[Data excerpts]
<<<<
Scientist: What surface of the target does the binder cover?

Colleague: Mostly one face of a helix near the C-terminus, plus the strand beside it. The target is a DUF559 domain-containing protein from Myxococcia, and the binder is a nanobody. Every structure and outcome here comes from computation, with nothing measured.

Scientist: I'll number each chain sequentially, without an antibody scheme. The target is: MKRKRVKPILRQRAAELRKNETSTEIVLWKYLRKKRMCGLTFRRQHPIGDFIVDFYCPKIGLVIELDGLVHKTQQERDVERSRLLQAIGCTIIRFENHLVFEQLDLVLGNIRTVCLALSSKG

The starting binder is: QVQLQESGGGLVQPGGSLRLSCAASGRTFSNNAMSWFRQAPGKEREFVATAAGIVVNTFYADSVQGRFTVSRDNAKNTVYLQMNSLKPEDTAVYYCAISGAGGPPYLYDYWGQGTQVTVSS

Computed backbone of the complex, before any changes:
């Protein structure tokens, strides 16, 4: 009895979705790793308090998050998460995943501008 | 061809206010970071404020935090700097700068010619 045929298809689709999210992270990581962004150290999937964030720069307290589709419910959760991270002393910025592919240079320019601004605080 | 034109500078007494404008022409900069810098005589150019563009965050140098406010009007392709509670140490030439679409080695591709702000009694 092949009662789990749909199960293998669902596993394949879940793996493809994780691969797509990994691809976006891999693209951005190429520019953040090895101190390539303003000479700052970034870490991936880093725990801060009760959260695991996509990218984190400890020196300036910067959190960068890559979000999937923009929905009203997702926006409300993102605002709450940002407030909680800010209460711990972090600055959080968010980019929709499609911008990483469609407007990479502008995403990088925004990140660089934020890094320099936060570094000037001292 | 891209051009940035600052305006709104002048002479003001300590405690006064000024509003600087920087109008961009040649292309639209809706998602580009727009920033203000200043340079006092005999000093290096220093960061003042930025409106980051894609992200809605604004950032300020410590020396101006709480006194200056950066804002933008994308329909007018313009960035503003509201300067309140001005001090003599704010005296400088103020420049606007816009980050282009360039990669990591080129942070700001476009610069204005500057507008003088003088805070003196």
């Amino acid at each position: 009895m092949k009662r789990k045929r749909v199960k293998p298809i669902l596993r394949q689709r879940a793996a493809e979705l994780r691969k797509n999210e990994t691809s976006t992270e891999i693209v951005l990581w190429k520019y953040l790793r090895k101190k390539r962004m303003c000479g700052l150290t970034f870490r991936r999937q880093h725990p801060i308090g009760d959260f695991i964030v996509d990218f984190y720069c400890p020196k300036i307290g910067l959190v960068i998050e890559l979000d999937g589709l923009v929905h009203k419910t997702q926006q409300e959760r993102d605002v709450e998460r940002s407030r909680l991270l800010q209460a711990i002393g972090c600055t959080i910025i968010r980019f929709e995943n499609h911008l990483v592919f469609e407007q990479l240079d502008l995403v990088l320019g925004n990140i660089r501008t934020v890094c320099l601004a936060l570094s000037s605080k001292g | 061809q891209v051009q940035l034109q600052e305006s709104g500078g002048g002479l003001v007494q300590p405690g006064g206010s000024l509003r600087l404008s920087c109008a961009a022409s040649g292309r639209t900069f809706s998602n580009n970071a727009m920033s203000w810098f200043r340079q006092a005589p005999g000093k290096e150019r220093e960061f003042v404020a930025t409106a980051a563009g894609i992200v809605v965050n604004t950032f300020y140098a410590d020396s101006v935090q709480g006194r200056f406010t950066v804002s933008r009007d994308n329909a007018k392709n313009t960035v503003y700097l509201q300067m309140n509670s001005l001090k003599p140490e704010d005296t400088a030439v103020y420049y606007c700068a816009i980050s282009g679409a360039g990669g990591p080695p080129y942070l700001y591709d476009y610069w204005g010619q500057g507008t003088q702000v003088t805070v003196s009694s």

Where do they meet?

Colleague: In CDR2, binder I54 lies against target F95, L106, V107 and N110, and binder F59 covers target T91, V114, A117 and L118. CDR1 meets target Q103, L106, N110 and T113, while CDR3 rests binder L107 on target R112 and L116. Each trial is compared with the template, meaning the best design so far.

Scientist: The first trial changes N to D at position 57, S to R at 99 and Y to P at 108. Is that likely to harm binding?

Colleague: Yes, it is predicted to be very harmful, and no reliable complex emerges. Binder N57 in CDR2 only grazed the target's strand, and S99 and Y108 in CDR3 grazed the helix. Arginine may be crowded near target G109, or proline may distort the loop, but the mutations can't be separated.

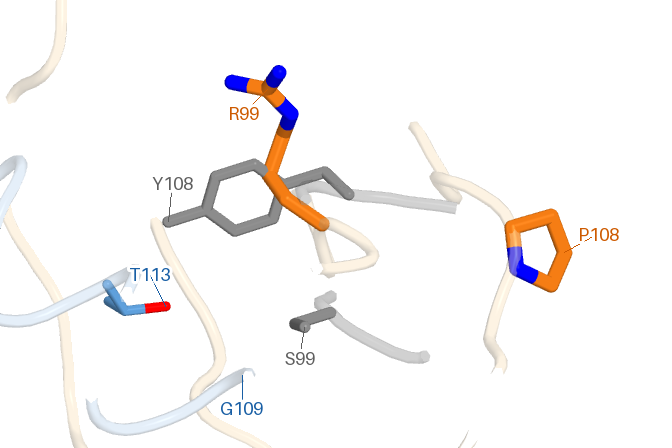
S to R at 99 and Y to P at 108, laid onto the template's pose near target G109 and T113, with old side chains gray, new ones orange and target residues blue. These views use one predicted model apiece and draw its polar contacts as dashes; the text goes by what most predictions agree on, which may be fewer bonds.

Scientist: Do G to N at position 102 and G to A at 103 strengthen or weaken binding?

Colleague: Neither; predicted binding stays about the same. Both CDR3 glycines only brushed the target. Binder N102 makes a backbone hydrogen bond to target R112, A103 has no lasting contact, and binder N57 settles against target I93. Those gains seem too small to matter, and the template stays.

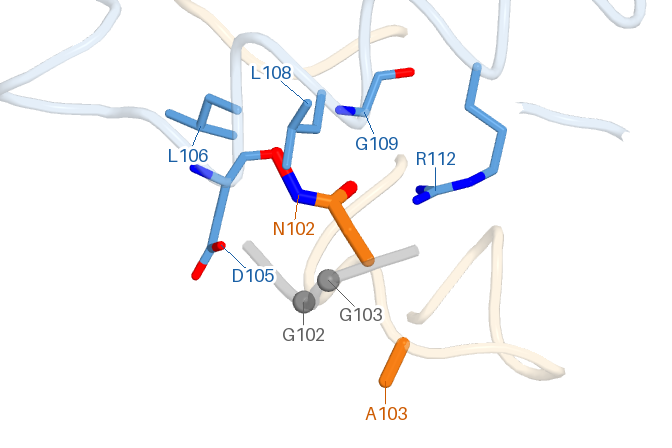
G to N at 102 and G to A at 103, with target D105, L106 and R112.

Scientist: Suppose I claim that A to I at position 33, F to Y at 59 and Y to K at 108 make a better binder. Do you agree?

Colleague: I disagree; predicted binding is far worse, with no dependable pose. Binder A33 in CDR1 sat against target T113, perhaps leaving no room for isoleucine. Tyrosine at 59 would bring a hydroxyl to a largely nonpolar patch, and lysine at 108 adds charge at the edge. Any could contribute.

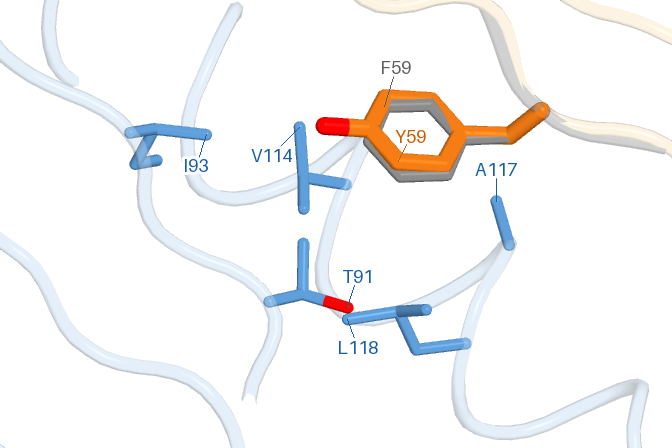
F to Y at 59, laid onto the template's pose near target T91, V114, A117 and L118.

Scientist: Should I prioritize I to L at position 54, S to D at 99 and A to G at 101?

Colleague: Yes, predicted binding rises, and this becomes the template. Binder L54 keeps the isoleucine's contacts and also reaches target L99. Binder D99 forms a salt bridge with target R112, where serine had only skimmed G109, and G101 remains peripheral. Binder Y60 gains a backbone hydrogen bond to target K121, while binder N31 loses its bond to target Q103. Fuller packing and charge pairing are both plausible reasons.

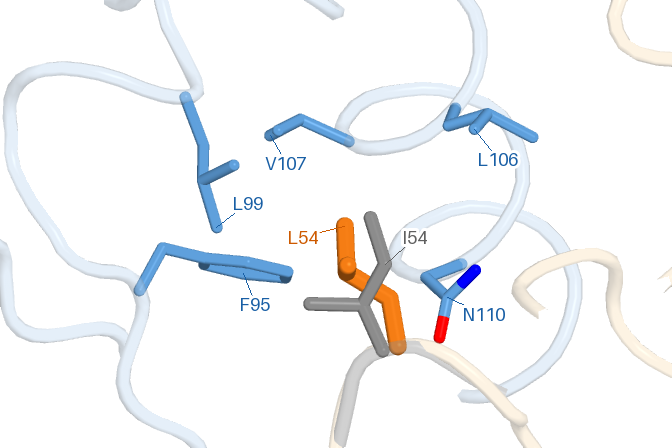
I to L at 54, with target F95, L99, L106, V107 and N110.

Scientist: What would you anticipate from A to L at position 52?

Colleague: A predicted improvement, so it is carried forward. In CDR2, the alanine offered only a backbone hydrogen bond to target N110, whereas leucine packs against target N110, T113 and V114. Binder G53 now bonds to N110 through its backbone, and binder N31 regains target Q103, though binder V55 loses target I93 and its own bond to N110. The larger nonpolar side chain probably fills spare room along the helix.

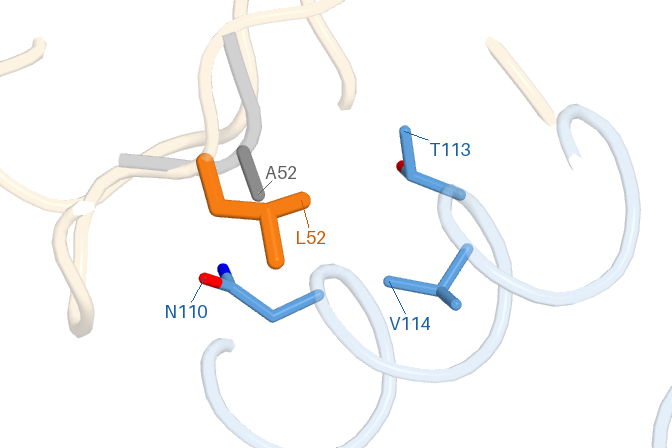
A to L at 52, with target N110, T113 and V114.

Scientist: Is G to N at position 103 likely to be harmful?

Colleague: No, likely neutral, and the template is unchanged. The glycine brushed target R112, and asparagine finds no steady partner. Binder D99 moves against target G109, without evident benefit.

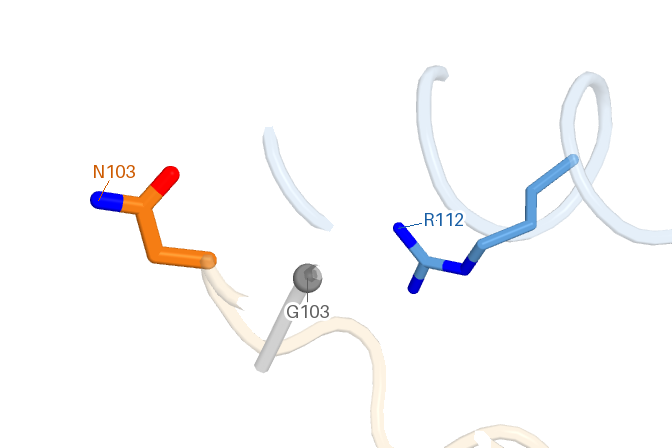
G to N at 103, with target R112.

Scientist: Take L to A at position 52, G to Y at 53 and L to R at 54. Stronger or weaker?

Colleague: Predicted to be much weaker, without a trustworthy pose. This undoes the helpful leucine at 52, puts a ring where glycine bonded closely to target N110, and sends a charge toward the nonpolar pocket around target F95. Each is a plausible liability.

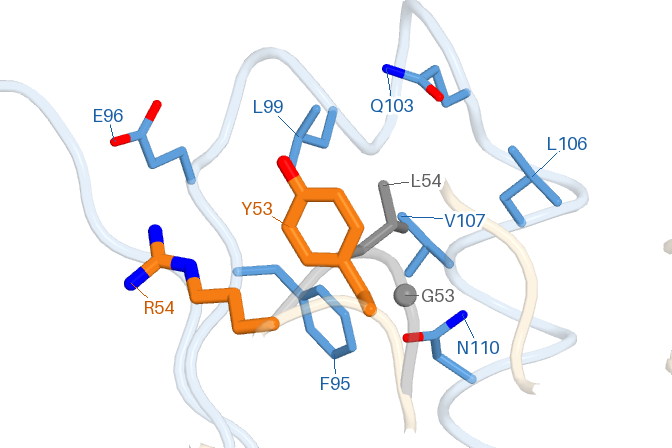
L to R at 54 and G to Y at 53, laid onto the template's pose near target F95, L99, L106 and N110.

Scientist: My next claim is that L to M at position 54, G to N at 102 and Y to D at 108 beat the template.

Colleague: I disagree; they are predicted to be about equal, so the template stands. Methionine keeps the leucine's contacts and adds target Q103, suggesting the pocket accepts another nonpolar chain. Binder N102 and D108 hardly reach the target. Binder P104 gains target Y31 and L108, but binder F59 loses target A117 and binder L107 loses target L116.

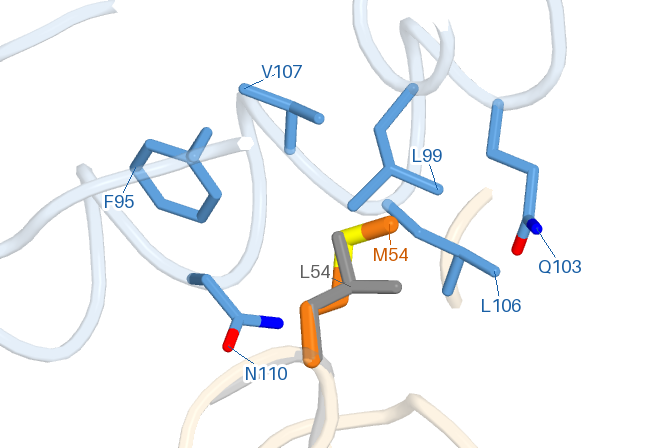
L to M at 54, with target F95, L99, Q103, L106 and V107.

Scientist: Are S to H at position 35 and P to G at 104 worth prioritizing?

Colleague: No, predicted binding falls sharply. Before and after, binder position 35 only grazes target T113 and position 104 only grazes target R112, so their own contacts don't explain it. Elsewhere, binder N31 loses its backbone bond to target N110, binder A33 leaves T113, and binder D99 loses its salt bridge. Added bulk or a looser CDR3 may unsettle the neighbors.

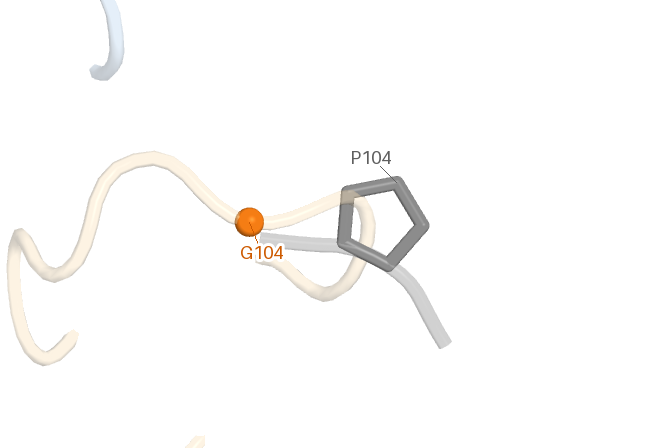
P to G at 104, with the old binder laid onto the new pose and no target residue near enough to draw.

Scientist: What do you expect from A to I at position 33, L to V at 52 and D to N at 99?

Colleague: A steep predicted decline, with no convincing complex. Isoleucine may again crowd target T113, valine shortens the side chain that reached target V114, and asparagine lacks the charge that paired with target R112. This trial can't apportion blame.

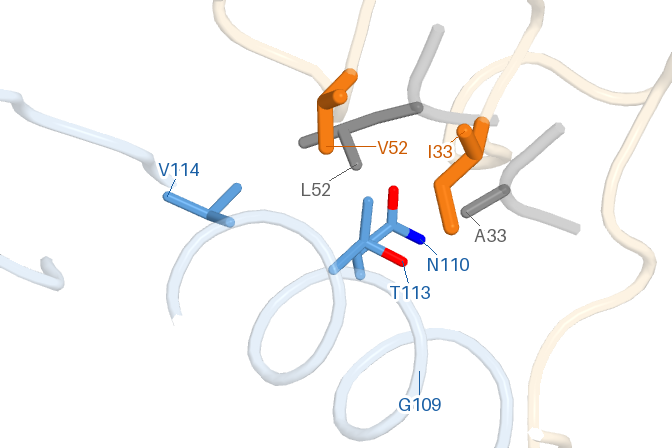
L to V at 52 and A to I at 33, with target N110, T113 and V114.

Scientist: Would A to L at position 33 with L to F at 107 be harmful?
>>>>
<<<<
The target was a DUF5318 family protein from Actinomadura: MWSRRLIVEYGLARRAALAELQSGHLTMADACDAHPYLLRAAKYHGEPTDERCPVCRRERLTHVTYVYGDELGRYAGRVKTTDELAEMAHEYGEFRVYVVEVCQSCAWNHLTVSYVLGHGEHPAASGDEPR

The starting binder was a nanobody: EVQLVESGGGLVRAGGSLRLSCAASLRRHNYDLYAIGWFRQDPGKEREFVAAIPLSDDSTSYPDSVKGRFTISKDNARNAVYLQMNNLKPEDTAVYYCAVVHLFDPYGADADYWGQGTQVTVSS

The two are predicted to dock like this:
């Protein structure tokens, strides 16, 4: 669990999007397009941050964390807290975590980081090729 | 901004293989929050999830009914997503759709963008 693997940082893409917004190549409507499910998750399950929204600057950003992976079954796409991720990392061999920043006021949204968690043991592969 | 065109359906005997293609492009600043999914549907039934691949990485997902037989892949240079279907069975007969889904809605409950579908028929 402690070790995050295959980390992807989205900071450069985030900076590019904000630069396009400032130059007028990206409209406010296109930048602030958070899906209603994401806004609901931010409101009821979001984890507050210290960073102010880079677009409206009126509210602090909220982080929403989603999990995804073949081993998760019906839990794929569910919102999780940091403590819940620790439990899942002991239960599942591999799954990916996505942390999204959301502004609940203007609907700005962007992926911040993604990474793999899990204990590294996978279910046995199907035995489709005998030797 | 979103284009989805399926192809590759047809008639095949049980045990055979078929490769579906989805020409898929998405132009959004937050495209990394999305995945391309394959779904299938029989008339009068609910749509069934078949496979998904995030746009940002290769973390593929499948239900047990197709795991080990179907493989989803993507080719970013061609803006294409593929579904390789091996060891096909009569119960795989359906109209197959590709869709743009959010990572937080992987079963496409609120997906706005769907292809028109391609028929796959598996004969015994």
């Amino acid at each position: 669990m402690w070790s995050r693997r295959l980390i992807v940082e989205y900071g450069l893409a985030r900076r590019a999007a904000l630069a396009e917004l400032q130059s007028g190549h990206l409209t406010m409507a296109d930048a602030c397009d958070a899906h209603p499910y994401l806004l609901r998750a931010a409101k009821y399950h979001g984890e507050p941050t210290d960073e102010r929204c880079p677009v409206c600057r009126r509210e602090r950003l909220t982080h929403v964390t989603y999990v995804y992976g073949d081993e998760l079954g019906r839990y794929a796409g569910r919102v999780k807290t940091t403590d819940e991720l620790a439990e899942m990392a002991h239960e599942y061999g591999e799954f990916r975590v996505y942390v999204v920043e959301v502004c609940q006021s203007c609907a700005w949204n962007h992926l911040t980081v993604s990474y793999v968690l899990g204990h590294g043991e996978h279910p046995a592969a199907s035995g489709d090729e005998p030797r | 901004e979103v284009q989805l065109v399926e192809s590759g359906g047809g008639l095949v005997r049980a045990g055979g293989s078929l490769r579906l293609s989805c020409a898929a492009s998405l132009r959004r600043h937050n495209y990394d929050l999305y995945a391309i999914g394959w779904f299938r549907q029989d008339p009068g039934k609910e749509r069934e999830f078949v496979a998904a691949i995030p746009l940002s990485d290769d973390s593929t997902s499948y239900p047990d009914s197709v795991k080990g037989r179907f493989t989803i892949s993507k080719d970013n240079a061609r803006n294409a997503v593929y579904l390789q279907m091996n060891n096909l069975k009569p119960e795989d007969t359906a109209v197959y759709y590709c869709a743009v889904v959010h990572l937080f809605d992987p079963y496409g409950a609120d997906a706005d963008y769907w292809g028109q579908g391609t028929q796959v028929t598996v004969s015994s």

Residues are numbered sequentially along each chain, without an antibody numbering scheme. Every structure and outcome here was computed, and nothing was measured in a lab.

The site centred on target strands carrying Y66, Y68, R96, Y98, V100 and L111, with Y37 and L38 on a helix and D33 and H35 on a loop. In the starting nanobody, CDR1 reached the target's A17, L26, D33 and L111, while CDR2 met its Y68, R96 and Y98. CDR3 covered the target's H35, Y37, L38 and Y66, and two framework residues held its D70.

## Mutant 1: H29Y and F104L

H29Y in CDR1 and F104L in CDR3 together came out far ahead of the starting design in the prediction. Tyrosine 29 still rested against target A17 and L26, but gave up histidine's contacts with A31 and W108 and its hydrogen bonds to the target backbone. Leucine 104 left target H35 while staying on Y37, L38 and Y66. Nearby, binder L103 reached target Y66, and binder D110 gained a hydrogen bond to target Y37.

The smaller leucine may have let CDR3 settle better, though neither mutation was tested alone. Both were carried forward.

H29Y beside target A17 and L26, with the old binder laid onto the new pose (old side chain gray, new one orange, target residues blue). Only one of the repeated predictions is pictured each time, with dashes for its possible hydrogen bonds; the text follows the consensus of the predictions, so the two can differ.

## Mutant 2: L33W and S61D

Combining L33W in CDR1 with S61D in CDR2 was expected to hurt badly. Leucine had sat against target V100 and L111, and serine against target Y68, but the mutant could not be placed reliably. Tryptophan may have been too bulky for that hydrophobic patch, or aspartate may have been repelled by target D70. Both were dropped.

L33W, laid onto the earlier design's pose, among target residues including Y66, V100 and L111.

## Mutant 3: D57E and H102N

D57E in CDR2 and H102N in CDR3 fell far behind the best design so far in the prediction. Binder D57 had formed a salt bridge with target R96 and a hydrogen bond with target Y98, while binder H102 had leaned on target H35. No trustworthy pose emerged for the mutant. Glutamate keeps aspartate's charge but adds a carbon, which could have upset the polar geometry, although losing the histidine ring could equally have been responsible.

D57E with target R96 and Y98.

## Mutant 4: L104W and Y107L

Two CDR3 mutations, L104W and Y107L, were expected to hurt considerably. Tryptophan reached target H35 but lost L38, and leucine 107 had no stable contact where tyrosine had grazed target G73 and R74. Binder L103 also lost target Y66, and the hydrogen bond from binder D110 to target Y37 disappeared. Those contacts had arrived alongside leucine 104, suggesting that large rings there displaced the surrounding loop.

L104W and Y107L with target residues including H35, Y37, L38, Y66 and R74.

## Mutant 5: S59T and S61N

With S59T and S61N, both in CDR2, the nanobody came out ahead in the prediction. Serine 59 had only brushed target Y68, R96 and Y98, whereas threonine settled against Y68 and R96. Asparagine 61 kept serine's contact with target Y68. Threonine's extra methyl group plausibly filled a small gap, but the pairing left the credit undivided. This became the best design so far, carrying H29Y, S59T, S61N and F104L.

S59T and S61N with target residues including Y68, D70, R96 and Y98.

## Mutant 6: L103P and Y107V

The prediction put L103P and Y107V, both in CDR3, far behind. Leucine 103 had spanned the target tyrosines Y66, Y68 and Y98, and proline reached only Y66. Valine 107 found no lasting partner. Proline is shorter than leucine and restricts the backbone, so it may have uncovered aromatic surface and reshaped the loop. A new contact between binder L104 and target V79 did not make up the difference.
>>>>
From the records above, transcribe without alteration every line from the one with "Scientist: What surface" to the one with "Computed backbone of", inclusive.

Scientist: What surface of the target does the binder cover?

Colleague: Mostly one face of a helix near the C-terminus, plus the strand beside it. The target is a DUF559 domain-containing protein from Myxococcia, and the binder is a nanobody. Every structure and outcome here comes from computation, with nothing measured.

Scientist: I'll number each chain sequentially, without an antibody scheme. The target is: MKRKRVKPILRQRAAELRKNETSTEIVLWKYLRKKRMCGLTFRRQHPIGDFIVDFYCPKIGLVIELDGLVHKTQQERDVERSRLLQAIGCTIIRFENHLVFEQLDLVLGNIRTVCLALSSKG

The starting binder is: QVQLQESGGGLVQPGGSLRLSCAASGRTFSNNAMSWFRQAPGKEREFVATAAGIVVNTFYADSVQGRFTVSRDNAKNTVYLQMNSLKPEDTAVYYCAISGAGGPPYLYDYWGQGTQVTVSS

Computed backbone of the complex, before any changes:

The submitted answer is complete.